What to do: Reproduce each entry exactly as it reads. Leave the images out.

-----

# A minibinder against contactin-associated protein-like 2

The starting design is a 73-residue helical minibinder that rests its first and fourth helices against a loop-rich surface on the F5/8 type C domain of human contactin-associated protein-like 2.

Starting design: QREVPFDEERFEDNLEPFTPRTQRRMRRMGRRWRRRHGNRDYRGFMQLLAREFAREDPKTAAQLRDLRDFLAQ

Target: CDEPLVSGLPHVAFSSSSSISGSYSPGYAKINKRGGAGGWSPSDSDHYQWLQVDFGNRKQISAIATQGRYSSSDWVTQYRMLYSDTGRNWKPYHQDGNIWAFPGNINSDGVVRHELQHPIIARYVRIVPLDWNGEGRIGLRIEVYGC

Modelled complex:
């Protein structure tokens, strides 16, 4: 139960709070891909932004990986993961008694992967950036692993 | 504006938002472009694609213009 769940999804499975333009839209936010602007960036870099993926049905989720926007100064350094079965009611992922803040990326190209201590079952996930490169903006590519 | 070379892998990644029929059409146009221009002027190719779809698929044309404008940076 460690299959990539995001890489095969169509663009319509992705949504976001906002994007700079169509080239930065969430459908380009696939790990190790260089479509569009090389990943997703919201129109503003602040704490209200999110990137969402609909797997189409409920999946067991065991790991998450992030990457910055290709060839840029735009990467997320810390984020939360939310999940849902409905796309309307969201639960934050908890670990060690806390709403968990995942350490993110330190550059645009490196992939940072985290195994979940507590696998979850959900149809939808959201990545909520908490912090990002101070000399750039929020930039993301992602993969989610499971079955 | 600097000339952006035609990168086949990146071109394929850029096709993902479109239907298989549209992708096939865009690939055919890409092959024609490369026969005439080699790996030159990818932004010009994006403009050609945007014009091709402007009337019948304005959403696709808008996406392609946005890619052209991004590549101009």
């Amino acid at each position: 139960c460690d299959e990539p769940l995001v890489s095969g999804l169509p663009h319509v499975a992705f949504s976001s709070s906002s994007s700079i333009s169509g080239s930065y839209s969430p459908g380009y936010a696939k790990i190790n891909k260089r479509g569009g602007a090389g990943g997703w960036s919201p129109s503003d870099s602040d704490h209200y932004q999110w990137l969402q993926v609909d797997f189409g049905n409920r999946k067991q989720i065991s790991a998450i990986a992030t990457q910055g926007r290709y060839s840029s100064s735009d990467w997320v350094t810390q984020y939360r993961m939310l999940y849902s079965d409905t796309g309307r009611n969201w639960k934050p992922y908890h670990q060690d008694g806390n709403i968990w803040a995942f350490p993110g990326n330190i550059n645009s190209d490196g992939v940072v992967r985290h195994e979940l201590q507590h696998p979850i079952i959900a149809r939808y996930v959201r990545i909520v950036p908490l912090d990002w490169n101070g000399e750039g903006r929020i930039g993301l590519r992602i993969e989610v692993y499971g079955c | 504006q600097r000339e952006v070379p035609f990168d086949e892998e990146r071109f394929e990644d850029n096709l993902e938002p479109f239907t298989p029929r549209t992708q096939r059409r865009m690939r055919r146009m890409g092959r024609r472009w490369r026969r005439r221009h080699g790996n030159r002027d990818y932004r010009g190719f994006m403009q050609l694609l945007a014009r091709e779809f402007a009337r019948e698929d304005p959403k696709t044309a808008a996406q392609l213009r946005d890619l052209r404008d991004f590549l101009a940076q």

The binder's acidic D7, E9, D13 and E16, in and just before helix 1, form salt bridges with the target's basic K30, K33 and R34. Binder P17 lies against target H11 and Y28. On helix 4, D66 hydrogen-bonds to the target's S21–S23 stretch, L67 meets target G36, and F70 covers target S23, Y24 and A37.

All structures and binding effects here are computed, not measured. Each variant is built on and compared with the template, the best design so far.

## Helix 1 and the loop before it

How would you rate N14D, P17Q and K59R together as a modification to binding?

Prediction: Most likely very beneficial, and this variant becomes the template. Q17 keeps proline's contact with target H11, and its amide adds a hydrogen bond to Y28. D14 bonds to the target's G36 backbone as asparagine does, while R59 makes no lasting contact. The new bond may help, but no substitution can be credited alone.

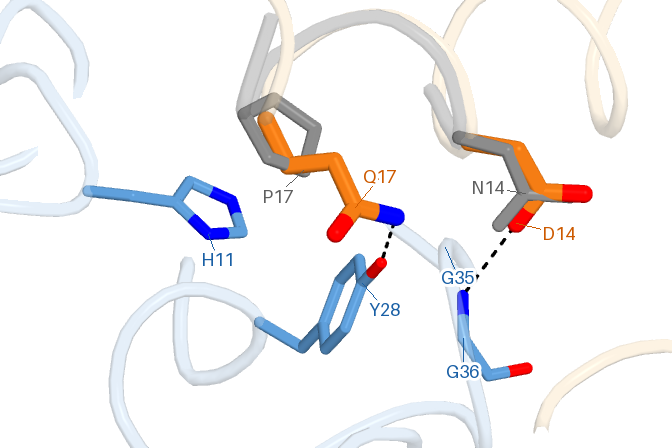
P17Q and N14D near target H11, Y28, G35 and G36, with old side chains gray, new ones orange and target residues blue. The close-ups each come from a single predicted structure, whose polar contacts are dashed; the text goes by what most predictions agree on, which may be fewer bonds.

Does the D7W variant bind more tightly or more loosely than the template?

-----

Task answer:
# A minibinder against contactin-associated protein-like 2

The starting design is a 73-residue helical minibinder that rests its first and fourth helices against a loop-rich surface on the F5/8 type C domain of human contactin-associated protein-like 2.

Starting design: QREVPFDEERFEDNLEPFTPRTQRRMRRMGRRWRRRHGNRDYRGFMQLLAREFAREDPKTAAQLRDLRDFLAQ

Target: CDEPLVSGLPHVAFSSSSSISGSYSPGYAKINKRGGAGGWSPSDSDHYQWLQVDFGNRKQISAIATQGRYSSSDWVTQYRMLYSDTGRNWKPYHQDGNIWAFPGNINSDGVVRHELQHPIIARYVRIVPLDWNGEGRIGLRIEVYGC

Modelled complex:
């Protein structure tokens, strides 16, 4: 139960709070891909932004990986993961008694992967950036692993 | 504006938002472009694609213009 769940999804499975333009839209936010602007960036870099993926049905989720926007100064350094079965009611992922803040990326190209201590079952996930490169903006590519 | 070379892998990644029929059409146009221009002027190719779809698929044309404008940076 460690299959990539995001890489095969169509663009319509992705949504976001906002994007700079169509080239930065969430459908380009696939790990190790260089479509569009090389990943997703919201129109503003602040704490209200999110990137969402609909797997189409409920999946067991065991790991998450992030990457910055290709060839840029735009990467997320810390984020939360939310999940849902409905796309309307969201639960934050908890670990060690806390709403968990995942350490993110330190550059645009490196992939940072985290195994979940507590696998979850959900149809939808959201990545909520908490912090990002101070000399750039929020930039993301992602993969989610499971079955 | 600097000339952006035609990168086949990146071109394929850029096709993902479109239907298989549209992708096939865009690939055919890409092959024609490369026969005439080699790996030159990818932004010009994006403009050609945007014009091709402007009337019948304005959403696709808008996406392609946005890619052209991004590549101009």
């Amino acid at each position: 139960c460690d299959e990539p769940l995001v890489s095969g999804l169509p663009h319509v499975a992705f949504s976001s709070s906002s994007s700079i333009s169509g080239s930065y839209s969430p459908g380009y936010a696939k790990i190790n891909k260089r479509g569009g602007a090389g990943g997703w960036s919201p129109s503003d870099s602040d704490h209200y932004q999110w990137l969402q993926v609909d797997f189409g049905n409920r999946k067991q989720i065991s790991a998450i990986a992030t990457q910055g926007r290709y060839s840029s100064s735009d990467w997320v350094t810390q984020y939360r993961m939310l999940y849902s079965d409905t796309g309307r009611n969201w639960k934050p992922y908890h670990q060690d008694g806390n709403i968990w803040a995942f350490p993110g990326n330190i550059n645009s190209d490196g992939v940072v992967r985290h195994e979940l201590q507590h696998p979850i079952i959900a149809r939808y996930v959201r990545i909520v950036p908490l912090d990002w490169n101070g000399e750039g903006r929020i930039g993301l590519r992602i993969e989610v692993y499971g079955c | 504006q600097r000339e952006v070379p035609f990168d086949e892998e990146r071109f394929e990644d850029n096709l993902e938002p479109f239907t298989p029929r549209t992708q096939r059409r865009m690939r055919r146009m890409g092959r024609r472009w490369r026969r005439r221009h080699g790996n030159r002027d990818y932004r010009g190719f994006m403009q050609l694609l945007a014009r091709e779809f402007a009337r019948e698929d304005p959403k696709t044309a808008a996406q392609l213009r946005d890619l052209r404008d991004f590549l101009a940076q």

The binder's acidic D7, E9, D13 and E16, in and just before helix 1, form salt bridges with the target's basic K30, K33 and R34. Binder P17 lies against target H11 and Y28. On helix 4, D66 hydrogen-bonds to the target's S21–S23 stretch, L67 meets target G36, and F70 covers target S23, Y24 and A37.

All structures and binding effects here are computed, not measured. Each variant is built on and compared with the template, the best design so far.

## Helix 1 and the loop before it

How would you rate N14D, P17Q and K59R together as a modification to binding?

Prediction: Most likely very beneficial, and this variant becomes the template. Q17 keeps proline's contact with target H11, and its amide adds a hydrogen bond to Y28. D14 bonds to the target's G36 backbone as asparagine does, while R59 makes no lasting contact. The new bond may help, but no substitution can be credited alone.

P17Q and N14D near target H11, Y28, G35 and G36, with old side chains gray, new ones orange and target residues blue. The close-ups each come from a single predicted structure, whose polar contacts are dashed; the text goes by what most predictions agree on, which may be fewer bonds.

Does the D7W variant bind more tightly or more loosely than the template?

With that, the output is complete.